In der Tat schickt Juve nach Abstiegskandidat Parma regelmäßig die jüngste Startelf der Serie A ins Rennen. Nach 22 Abgängen im Sommer 2024 befindet sich der Umbruch in vollem Gange.
Dennoch gelang es Motta, seine Mannschaft nach einem eher schwachen Saisonstart zu stabilisieren. Von den zwischenzeitlich 16 Punkten Rückstand auf Platz eins waren vor der Partie gegen Atalanta nur noch sechs Zähler übrig. Seit dem 21. Spieltag hatte die Alte Dame nicht mehr verloren.
Fans verlieren die Geduld
Doch das Aus im Pokal gegen Außenseiter Empoli Ende Februar, das Scheitern in den Playoffs der Champions League gegen Eindhoven wenige Tage zuvor und nun die höchste Heimpleite seit 58 Jahren, die auch die letzten Träume von der Meisterschaft zerplatzen ließ, hat die Geduld der Anhänger überstrapaziert.
„Juve befindet sich auf einer Achterbahnfahrt.
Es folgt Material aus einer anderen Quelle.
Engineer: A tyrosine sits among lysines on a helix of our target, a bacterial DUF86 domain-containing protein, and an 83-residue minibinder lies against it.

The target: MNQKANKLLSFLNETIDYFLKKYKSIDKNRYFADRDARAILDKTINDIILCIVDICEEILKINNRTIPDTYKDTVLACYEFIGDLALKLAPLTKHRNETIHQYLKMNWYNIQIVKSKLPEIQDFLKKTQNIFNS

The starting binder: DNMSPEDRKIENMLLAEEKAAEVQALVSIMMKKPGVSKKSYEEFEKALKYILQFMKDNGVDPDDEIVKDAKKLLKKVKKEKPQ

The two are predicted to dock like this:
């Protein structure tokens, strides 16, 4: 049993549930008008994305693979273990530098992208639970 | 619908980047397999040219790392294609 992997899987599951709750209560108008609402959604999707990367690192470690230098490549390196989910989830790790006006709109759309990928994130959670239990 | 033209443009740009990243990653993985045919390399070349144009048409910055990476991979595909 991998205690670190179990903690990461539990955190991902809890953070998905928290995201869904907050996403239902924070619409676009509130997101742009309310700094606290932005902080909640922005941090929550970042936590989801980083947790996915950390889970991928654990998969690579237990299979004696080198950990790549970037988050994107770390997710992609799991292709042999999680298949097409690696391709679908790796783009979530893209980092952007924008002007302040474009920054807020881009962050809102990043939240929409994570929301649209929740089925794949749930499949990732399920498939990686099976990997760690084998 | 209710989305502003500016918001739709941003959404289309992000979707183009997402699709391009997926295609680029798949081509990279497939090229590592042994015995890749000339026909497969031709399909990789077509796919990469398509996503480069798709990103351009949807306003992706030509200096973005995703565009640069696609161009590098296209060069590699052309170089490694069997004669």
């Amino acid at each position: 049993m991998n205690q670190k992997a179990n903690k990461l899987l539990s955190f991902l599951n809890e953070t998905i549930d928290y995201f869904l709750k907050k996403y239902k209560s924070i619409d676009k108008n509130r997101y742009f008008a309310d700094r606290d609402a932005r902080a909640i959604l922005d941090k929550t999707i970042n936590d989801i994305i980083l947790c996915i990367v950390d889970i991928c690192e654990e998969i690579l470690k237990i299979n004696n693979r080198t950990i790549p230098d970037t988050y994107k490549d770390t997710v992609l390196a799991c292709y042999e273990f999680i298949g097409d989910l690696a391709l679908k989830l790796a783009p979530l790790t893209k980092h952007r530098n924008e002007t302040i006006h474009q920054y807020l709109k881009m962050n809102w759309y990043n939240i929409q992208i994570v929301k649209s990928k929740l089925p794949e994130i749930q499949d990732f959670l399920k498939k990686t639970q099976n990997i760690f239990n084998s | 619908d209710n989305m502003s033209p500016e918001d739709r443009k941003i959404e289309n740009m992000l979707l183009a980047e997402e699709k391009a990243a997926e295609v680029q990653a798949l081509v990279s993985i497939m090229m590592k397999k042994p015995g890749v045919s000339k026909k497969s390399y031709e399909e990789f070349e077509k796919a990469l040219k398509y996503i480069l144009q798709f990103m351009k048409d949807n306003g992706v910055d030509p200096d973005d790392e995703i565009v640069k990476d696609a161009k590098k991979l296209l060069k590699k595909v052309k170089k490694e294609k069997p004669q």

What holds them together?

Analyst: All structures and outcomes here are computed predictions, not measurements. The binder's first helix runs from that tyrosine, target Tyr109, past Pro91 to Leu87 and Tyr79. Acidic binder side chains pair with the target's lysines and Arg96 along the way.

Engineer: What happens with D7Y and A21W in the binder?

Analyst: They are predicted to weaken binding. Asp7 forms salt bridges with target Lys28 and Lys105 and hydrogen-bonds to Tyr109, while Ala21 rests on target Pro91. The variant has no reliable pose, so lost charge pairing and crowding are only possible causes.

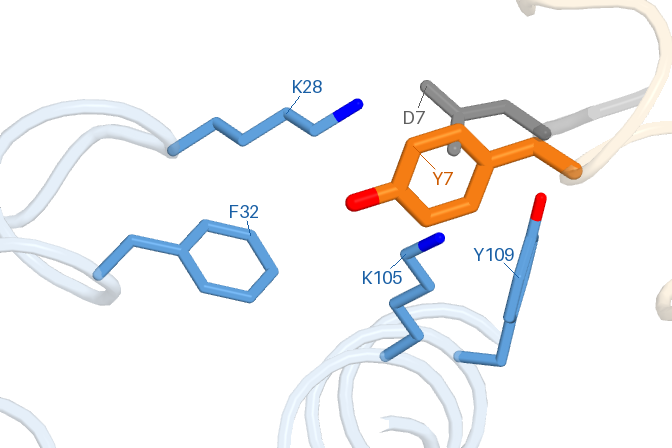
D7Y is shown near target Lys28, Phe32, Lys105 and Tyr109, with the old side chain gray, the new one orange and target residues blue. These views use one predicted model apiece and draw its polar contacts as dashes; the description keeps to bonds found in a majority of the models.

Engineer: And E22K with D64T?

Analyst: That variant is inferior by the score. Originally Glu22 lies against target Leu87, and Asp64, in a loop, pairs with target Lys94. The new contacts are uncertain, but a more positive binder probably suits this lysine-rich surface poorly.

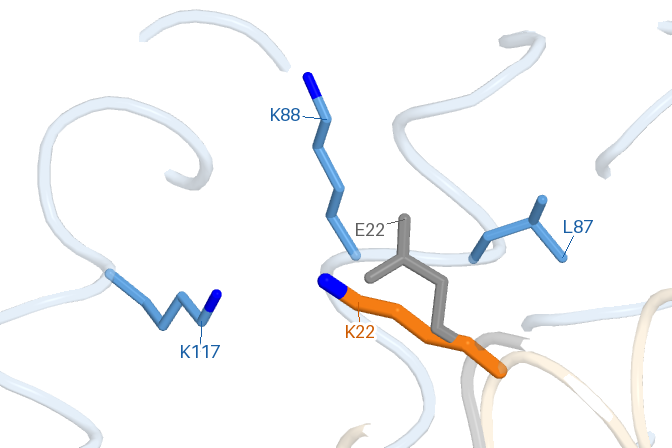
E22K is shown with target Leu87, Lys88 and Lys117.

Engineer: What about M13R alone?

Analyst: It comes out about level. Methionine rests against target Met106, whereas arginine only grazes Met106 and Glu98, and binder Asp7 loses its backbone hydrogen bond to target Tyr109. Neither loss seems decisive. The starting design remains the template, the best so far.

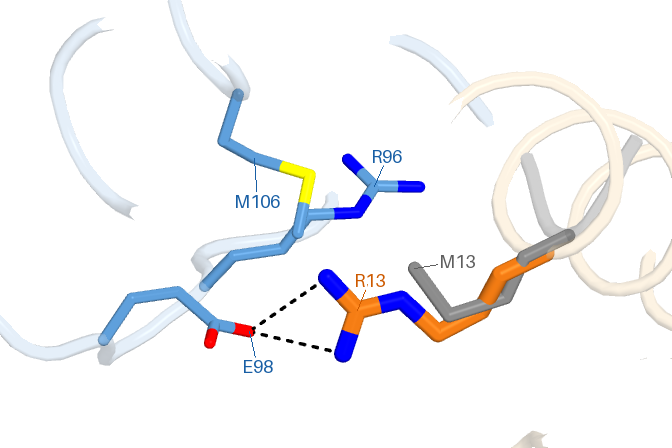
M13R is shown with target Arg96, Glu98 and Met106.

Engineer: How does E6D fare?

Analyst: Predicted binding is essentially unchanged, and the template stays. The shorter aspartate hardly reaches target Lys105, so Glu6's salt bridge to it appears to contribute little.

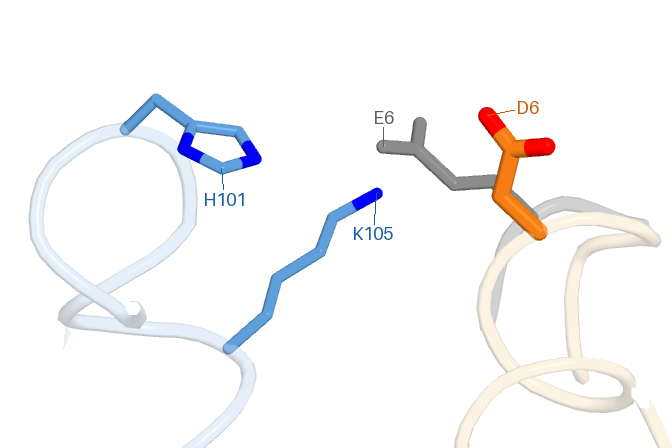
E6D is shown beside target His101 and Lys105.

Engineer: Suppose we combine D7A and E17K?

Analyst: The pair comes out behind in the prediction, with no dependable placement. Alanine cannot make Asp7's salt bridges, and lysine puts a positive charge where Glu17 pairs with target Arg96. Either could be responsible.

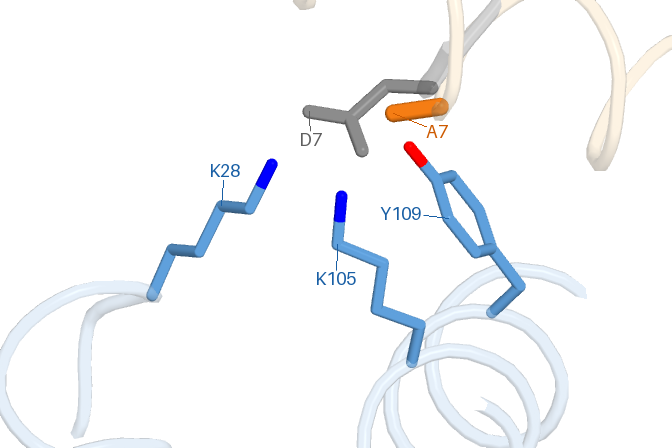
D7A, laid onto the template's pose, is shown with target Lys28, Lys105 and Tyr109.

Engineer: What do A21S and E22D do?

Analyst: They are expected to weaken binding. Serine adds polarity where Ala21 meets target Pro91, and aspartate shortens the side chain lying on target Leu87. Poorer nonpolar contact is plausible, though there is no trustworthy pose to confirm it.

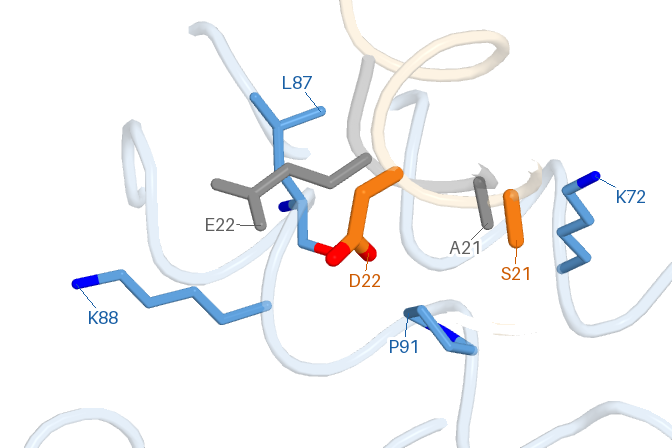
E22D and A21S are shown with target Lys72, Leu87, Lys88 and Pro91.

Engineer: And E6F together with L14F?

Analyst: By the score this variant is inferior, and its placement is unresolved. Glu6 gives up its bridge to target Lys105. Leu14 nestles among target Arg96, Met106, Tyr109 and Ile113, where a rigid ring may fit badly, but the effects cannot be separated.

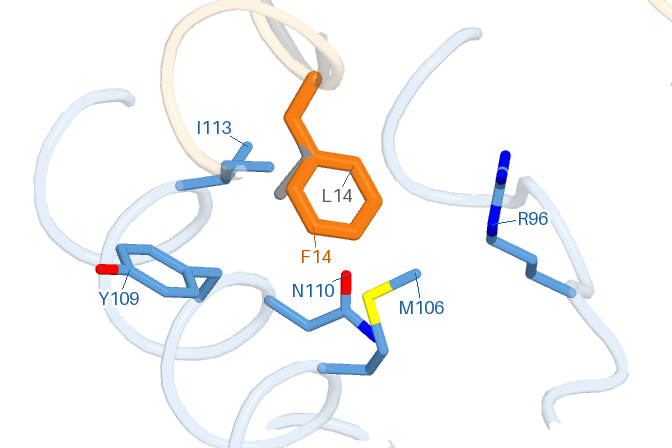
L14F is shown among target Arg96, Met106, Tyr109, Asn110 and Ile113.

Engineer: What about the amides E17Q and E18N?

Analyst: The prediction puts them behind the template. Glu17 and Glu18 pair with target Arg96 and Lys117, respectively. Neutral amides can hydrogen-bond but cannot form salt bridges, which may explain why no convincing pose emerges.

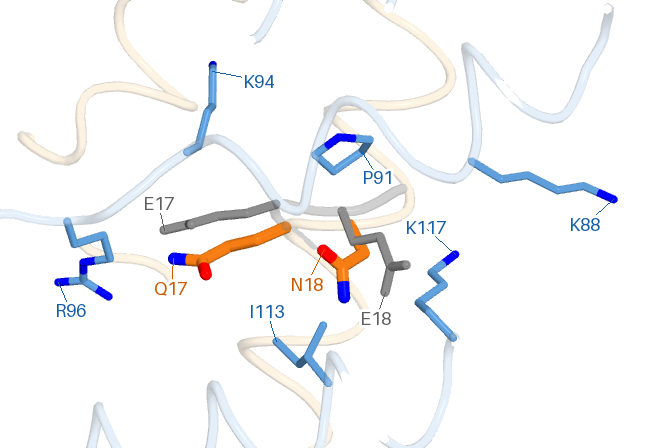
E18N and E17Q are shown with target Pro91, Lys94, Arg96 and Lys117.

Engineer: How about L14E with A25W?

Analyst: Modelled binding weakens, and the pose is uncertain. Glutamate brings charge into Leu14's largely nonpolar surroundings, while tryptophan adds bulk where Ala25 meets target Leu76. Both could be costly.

Sobald es ein wenig aufwärts geht, fällt es sofort wieder in seine eigene kleine Hölle zurück“, analysierte die Zeitung Corriere della Sera: „Das Stadion ist ein einziger Tumult aus Pfiffen, Gesängen und Beleidigungen.“ Die Gäste würden „über die Trümmer von Juventus spazieren“.